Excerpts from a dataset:
______

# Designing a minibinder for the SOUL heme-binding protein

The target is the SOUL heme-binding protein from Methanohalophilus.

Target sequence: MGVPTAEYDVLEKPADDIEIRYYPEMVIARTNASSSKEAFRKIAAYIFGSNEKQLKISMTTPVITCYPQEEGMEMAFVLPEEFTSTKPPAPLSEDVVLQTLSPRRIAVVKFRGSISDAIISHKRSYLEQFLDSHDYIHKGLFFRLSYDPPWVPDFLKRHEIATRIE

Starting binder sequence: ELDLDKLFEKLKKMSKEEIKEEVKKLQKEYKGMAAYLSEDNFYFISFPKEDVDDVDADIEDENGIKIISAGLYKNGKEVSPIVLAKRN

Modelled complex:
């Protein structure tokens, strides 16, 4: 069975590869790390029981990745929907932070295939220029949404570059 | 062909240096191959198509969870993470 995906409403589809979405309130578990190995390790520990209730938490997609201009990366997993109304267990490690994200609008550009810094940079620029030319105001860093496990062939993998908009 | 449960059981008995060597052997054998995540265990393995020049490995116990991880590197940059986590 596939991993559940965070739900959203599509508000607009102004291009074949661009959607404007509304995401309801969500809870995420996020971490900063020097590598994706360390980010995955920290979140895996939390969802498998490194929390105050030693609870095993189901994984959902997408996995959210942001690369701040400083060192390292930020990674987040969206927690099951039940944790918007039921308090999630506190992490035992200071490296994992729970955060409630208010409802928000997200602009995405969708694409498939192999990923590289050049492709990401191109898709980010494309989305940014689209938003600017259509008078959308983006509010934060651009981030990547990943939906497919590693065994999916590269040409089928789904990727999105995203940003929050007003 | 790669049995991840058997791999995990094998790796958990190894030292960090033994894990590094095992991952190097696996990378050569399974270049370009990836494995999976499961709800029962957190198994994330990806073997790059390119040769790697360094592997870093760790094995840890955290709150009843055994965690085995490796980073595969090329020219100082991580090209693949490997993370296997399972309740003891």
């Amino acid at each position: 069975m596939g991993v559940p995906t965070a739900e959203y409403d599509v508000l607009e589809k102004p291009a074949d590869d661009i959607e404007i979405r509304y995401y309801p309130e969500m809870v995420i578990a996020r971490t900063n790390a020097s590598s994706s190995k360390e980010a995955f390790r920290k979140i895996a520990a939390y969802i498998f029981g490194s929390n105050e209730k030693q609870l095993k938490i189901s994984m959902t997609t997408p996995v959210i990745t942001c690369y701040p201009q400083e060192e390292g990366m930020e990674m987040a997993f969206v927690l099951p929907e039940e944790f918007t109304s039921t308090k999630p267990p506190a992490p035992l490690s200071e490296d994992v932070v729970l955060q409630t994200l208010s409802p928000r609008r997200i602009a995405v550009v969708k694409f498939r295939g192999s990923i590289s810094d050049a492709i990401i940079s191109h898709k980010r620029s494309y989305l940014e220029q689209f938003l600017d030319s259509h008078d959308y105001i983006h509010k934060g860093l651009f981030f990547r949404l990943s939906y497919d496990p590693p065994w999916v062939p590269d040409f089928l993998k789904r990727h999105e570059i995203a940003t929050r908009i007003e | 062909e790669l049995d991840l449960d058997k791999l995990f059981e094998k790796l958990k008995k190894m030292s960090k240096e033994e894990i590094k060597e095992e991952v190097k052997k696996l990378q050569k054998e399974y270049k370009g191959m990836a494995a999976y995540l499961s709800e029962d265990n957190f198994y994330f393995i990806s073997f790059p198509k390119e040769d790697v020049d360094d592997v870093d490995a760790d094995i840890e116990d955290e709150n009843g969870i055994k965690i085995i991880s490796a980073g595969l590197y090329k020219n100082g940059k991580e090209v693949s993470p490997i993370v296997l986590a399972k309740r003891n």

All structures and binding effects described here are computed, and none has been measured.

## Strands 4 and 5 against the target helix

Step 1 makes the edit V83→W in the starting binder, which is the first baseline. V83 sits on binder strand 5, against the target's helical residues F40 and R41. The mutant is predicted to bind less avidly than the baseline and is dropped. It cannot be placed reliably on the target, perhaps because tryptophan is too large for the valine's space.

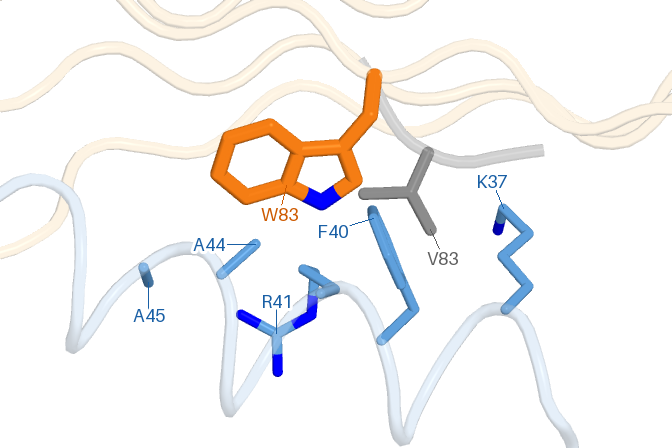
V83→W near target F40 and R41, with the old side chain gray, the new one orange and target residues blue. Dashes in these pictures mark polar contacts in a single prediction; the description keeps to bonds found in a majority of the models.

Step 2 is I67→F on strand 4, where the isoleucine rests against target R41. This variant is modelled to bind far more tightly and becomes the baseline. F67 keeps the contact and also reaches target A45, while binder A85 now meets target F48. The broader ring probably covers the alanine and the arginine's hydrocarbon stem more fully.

______

= Description of the task =
Whenever the word "sequence" shows up in a line, that line counts. Say how many lines of the data count, giving the number alone.

= Response box =
2